*** Input data ***
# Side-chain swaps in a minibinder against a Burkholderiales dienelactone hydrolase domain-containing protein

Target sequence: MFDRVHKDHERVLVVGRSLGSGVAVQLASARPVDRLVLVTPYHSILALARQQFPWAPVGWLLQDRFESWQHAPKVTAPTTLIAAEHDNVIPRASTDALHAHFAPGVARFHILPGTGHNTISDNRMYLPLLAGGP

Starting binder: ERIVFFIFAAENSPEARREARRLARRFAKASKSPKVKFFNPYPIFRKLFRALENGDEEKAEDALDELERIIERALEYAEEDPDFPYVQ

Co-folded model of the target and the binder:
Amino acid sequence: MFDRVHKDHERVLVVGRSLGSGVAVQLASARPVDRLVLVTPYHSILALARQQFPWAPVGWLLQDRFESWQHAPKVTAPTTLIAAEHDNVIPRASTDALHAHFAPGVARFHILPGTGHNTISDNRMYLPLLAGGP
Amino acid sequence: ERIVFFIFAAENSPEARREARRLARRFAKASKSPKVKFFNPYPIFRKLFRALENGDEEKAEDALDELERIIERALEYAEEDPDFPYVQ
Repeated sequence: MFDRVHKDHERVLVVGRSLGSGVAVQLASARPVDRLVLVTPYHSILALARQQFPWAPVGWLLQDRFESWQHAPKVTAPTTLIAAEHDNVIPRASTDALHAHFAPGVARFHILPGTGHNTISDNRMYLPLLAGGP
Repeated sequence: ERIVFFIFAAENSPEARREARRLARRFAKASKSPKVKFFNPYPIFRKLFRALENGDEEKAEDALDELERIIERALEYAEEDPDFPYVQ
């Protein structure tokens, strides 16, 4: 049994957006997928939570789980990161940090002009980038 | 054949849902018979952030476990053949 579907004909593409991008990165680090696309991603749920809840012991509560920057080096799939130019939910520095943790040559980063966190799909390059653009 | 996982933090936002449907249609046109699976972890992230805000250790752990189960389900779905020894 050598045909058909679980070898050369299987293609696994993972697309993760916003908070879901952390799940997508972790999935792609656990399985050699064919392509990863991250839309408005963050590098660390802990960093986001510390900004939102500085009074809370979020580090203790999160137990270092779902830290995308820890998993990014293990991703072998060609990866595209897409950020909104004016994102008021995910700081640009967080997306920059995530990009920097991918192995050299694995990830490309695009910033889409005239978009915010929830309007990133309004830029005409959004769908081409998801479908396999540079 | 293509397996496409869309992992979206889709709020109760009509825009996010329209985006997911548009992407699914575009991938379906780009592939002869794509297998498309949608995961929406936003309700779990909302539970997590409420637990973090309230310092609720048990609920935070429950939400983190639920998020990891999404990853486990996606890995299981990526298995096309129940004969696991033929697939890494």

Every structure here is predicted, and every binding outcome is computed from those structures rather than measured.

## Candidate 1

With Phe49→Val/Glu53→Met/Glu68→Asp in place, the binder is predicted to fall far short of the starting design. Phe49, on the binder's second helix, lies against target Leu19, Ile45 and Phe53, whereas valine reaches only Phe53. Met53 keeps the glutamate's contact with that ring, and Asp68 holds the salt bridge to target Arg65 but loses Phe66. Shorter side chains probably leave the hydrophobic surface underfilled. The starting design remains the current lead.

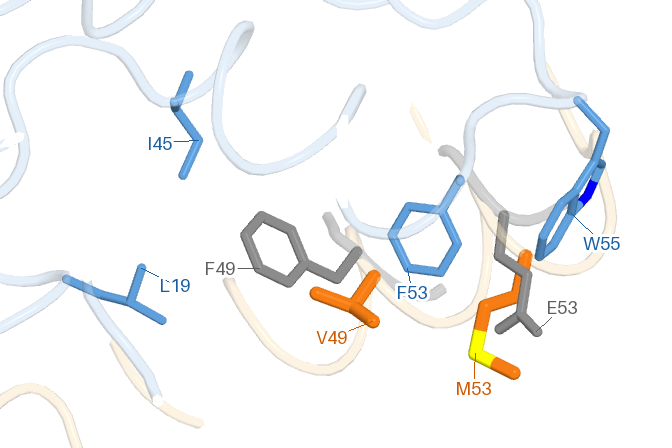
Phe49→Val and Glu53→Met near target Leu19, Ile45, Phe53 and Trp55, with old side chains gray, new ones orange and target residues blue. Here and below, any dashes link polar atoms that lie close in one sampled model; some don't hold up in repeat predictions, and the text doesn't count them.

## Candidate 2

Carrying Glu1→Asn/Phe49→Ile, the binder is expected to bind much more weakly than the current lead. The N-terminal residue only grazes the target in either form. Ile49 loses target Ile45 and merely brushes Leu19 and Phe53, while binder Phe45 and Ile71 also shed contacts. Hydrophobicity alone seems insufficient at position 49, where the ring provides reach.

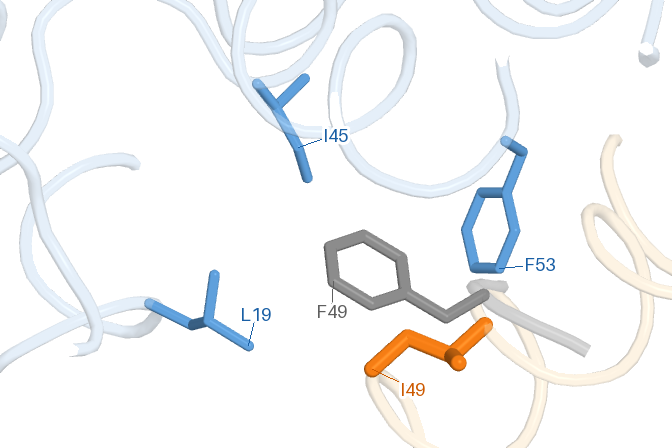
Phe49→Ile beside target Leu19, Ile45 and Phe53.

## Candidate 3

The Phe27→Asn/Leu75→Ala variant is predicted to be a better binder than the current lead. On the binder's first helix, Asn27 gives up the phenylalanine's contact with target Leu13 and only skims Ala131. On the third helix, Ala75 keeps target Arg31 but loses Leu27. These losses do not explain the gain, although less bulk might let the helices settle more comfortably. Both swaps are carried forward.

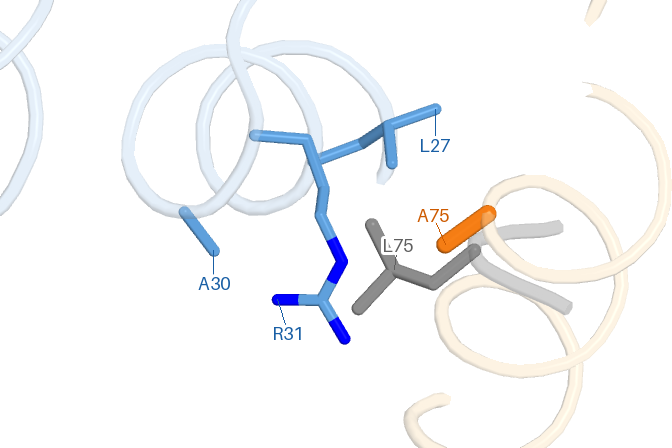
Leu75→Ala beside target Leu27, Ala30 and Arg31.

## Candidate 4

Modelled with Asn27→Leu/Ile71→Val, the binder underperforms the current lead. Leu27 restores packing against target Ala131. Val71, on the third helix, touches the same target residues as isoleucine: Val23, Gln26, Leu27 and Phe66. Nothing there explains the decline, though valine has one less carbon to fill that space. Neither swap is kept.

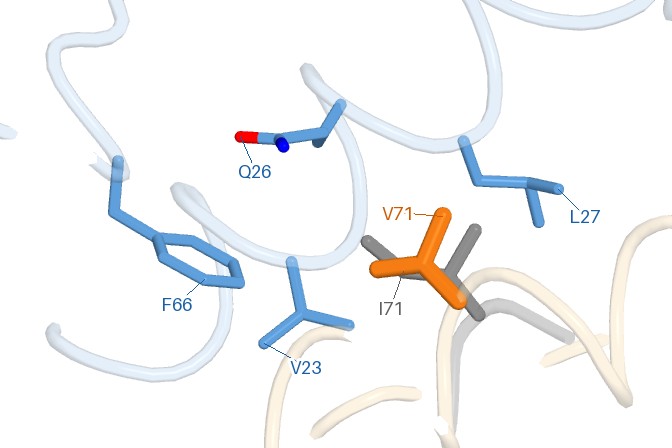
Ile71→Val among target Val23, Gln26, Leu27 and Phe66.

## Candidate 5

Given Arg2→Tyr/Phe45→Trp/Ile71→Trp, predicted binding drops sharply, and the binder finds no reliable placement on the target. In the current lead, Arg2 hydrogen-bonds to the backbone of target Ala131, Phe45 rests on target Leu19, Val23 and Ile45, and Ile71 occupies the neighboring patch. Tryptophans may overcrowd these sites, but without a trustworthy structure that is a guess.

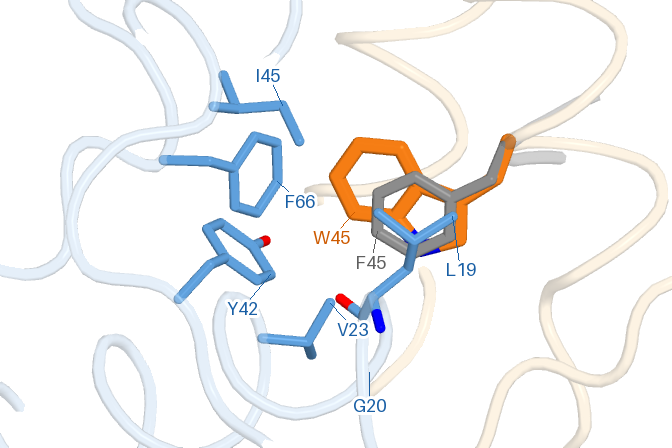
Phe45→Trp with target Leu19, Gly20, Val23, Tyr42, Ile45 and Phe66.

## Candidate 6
*** End of Input data ***
Copy each line in the data that holds the word "acid".

- [Response below]:
Amino acid sequence: MFDRVHKDHERVLVVGRSLGSGVAVQLASARPVDRLVLVTPYHSILALARQQFPWAPVGWLLQDRFESWQHAPKVTAPTTLIAAEHDNVIPRASTDALHAHFAPGVARFHILPGTGHNTISDNRMYLPLLAGGP
Amino acid sequence: ERIVFFIFAAENSPEARREARRLARRFAKASKSPKVKFFNPYPIFRKLFRALENGDEEKAEDALDELERIIERALEYAEEDPDFPYVQ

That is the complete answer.